Data items

-- -- --

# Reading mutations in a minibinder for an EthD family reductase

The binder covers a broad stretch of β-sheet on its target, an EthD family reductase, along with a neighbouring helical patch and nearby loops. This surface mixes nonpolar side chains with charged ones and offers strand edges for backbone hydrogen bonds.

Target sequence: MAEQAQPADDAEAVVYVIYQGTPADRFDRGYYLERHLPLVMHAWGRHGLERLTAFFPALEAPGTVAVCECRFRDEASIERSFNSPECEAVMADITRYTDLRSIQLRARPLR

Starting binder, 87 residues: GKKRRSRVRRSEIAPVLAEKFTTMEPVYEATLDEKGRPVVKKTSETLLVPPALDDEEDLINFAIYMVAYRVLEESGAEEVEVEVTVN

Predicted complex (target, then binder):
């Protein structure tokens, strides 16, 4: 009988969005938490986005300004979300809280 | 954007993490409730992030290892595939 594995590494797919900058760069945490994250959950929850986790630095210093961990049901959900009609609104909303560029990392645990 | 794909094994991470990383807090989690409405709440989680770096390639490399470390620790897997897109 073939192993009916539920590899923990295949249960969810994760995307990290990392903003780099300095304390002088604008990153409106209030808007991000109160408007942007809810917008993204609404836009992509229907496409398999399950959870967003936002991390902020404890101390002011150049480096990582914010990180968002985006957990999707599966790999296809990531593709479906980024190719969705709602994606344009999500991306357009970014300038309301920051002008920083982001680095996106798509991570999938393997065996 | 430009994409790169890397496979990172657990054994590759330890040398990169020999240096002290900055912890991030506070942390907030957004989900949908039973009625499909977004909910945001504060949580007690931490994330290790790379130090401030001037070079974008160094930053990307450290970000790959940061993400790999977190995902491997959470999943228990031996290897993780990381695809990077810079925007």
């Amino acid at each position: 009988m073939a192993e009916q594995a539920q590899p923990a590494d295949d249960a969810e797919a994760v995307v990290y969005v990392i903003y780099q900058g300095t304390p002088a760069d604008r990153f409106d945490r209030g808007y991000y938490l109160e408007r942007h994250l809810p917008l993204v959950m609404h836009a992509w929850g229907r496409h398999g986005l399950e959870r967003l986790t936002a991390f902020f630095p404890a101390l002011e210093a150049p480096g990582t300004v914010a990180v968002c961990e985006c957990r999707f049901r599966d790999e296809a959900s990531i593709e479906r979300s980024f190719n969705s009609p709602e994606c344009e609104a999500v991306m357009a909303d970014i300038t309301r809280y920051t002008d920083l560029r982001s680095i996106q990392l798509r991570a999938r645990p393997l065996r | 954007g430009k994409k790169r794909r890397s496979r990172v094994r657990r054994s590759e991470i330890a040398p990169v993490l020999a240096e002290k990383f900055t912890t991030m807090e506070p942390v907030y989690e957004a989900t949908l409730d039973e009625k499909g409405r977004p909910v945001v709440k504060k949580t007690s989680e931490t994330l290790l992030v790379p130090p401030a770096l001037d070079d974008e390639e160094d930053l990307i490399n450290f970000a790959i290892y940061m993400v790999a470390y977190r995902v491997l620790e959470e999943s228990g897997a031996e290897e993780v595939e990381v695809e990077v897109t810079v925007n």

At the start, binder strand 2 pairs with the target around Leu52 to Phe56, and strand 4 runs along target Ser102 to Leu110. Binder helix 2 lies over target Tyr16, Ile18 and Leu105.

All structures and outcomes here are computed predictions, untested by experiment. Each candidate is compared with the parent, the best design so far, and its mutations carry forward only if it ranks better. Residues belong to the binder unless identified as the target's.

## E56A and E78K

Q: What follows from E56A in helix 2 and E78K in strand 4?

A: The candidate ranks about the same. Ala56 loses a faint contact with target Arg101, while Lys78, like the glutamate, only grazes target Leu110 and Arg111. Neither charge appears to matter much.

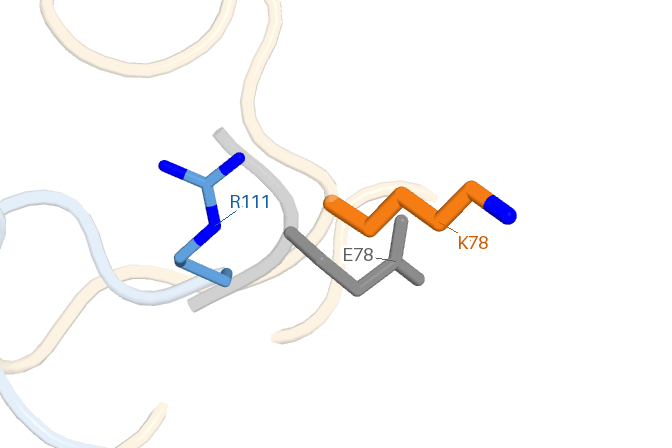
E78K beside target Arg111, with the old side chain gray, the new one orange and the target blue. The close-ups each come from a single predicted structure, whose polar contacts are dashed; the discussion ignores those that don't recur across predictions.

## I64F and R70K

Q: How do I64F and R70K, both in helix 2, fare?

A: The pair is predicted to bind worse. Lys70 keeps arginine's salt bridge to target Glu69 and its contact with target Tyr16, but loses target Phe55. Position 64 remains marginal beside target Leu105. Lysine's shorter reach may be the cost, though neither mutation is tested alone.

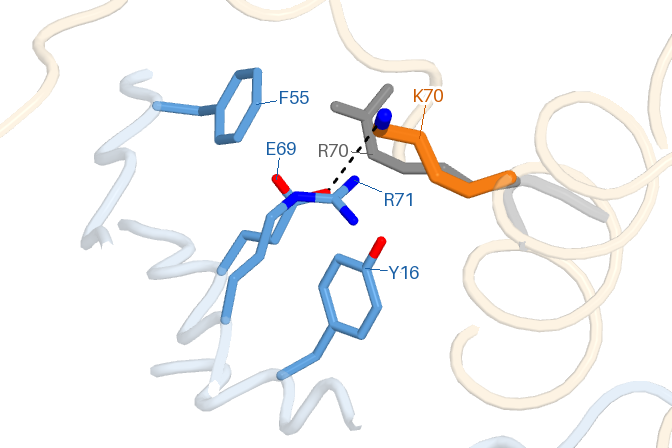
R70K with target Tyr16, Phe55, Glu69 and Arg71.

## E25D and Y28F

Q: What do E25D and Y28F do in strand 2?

-- -- --

PROBLEM REQUIREMENTS
Copy out every line of the data in which the word "strand" is found.

RESULT OF THE TASK
The binder covers a broad stretch of β-sheet on its target, an EthD family reductase, along with a neighbouring helical patch and nearby loops. This surface mixes nonpolar side chains with charged ones and offers strand edges for backbone hydrogen bonds.
At the start, binder strand 2 pairs with the target around Leu52 to Phe56, and strand 4 runs along target Ser102 to Leu110. Binder helix 2 lies over target Tyr16, Ile18 and Leu105.
Q: What follows from E56A in helix 2 and E78K in strand 4?
Q: What do E25D and Y28F do in strand 2?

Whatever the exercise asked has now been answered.